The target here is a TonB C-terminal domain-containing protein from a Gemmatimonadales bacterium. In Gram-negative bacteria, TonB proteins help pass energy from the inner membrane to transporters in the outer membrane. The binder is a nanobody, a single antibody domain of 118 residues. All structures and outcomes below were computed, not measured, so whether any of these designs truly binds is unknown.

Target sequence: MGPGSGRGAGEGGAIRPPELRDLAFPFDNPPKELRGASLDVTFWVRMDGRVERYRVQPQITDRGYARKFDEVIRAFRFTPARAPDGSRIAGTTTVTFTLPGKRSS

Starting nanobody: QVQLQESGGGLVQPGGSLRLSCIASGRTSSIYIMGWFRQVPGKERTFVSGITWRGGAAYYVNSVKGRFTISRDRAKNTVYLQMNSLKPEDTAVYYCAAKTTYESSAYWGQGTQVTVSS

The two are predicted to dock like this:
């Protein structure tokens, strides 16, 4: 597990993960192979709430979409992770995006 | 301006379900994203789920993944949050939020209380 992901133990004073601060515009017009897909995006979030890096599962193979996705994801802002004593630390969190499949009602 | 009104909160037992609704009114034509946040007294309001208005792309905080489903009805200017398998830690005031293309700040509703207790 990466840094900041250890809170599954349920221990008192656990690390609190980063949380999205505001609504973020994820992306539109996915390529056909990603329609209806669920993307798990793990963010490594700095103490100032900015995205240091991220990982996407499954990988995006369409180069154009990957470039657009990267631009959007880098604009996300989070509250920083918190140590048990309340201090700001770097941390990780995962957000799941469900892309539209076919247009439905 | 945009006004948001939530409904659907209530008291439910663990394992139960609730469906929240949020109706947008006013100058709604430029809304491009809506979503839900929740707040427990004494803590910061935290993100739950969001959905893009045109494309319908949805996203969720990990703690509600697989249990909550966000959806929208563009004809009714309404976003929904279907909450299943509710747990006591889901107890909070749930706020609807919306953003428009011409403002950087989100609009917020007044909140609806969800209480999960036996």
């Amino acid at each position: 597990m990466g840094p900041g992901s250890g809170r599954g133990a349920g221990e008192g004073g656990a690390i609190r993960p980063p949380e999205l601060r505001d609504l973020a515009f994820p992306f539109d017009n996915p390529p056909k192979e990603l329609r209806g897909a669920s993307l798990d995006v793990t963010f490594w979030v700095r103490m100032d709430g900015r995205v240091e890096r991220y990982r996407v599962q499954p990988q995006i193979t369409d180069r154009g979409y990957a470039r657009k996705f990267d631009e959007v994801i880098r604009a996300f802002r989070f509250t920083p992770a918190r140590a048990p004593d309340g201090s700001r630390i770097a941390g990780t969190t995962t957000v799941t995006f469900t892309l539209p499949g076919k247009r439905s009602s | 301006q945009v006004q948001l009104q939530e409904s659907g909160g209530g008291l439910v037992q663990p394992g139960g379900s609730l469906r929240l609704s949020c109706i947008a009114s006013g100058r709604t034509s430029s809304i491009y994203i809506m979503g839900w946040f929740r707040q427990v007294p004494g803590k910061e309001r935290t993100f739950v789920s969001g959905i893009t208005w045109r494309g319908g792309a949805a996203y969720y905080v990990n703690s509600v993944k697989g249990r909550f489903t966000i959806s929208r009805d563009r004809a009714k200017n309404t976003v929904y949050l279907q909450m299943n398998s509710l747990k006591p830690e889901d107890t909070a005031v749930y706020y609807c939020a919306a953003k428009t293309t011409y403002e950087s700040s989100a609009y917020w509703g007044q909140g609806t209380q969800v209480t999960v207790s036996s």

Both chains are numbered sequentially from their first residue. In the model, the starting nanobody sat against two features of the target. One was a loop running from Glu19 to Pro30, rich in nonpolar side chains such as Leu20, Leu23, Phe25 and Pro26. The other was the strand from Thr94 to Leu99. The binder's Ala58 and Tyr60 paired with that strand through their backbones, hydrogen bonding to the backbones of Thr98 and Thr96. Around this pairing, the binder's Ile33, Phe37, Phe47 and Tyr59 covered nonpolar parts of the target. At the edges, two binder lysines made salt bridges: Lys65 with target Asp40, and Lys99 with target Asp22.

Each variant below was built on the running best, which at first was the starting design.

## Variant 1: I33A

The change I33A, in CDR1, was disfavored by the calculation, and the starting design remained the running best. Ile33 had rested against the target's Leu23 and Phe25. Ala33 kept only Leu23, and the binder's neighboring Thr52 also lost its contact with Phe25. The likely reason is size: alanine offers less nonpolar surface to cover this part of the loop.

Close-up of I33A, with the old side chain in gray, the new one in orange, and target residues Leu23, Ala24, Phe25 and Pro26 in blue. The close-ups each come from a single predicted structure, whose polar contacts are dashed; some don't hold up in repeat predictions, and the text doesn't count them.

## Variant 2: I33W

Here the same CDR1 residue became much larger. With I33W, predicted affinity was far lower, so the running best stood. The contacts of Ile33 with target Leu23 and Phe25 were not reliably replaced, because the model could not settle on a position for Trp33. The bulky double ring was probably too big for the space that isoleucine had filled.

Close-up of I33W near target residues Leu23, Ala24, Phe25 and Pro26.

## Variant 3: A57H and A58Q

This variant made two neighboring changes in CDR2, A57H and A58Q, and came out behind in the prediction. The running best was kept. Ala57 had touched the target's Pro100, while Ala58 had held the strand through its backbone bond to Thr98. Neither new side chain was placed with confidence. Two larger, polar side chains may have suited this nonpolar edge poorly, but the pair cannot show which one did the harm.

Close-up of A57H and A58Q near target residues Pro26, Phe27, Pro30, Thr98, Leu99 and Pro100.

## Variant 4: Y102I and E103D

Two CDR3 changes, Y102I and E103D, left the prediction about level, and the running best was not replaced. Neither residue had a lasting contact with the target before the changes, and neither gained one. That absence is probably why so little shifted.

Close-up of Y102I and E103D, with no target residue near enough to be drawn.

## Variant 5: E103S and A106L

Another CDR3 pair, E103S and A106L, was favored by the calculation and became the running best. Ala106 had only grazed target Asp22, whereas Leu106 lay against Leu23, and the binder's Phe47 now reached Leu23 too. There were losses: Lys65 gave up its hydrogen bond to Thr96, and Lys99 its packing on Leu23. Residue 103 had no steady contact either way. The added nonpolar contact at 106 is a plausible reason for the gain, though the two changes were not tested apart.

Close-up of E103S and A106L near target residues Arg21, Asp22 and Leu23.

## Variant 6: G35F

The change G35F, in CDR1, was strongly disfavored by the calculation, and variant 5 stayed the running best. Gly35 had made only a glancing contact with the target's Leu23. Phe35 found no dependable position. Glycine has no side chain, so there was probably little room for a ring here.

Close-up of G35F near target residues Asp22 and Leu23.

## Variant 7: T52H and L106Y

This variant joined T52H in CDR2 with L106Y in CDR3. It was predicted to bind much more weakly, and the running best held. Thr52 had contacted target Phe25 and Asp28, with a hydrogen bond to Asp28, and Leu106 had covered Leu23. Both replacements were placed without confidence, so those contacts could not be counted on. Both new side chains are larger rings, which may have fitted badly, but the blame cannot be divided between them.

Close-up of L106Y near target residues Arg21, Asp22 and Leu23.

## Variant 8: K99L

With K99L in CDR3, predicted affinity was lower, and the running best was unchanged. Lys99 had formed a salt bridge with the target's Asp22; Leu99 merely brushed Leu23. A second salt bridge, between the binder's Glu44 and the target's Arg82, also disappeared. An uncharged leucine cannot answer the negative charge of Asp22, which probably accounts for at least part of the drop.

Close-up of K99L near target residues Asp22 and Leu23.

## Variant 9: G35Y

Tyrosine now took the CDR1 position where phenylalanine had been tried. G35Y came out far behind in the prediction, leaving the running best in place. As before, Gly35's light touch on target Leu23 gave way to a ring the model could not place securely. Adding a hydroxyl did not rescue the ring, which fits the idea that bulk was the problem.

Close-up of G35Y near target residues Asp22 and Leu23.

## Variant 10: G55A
□ □ □
▶ **Work required**: Find the word "replaced" in the records and pull out each line that has it.

▶ **Solution to this problem**:
Here the same CDR1 residue became much larger. With I33W, predicted affinity was far lower, so the running best stood. The contacts of Ile33 with target Leu23 and Phe25 were not reliably replaced, because the model could not settle on a position for Trp33. The bulky double ring was probably too big for the space that isoleucine had filled.
Two CDR3 changes, Y102I and E103D, left the prediction about level, and the running best was not replaced. Neither residue had a lasting contact with the target before the changes, and neither gained one. That absence is probably why so little shifted.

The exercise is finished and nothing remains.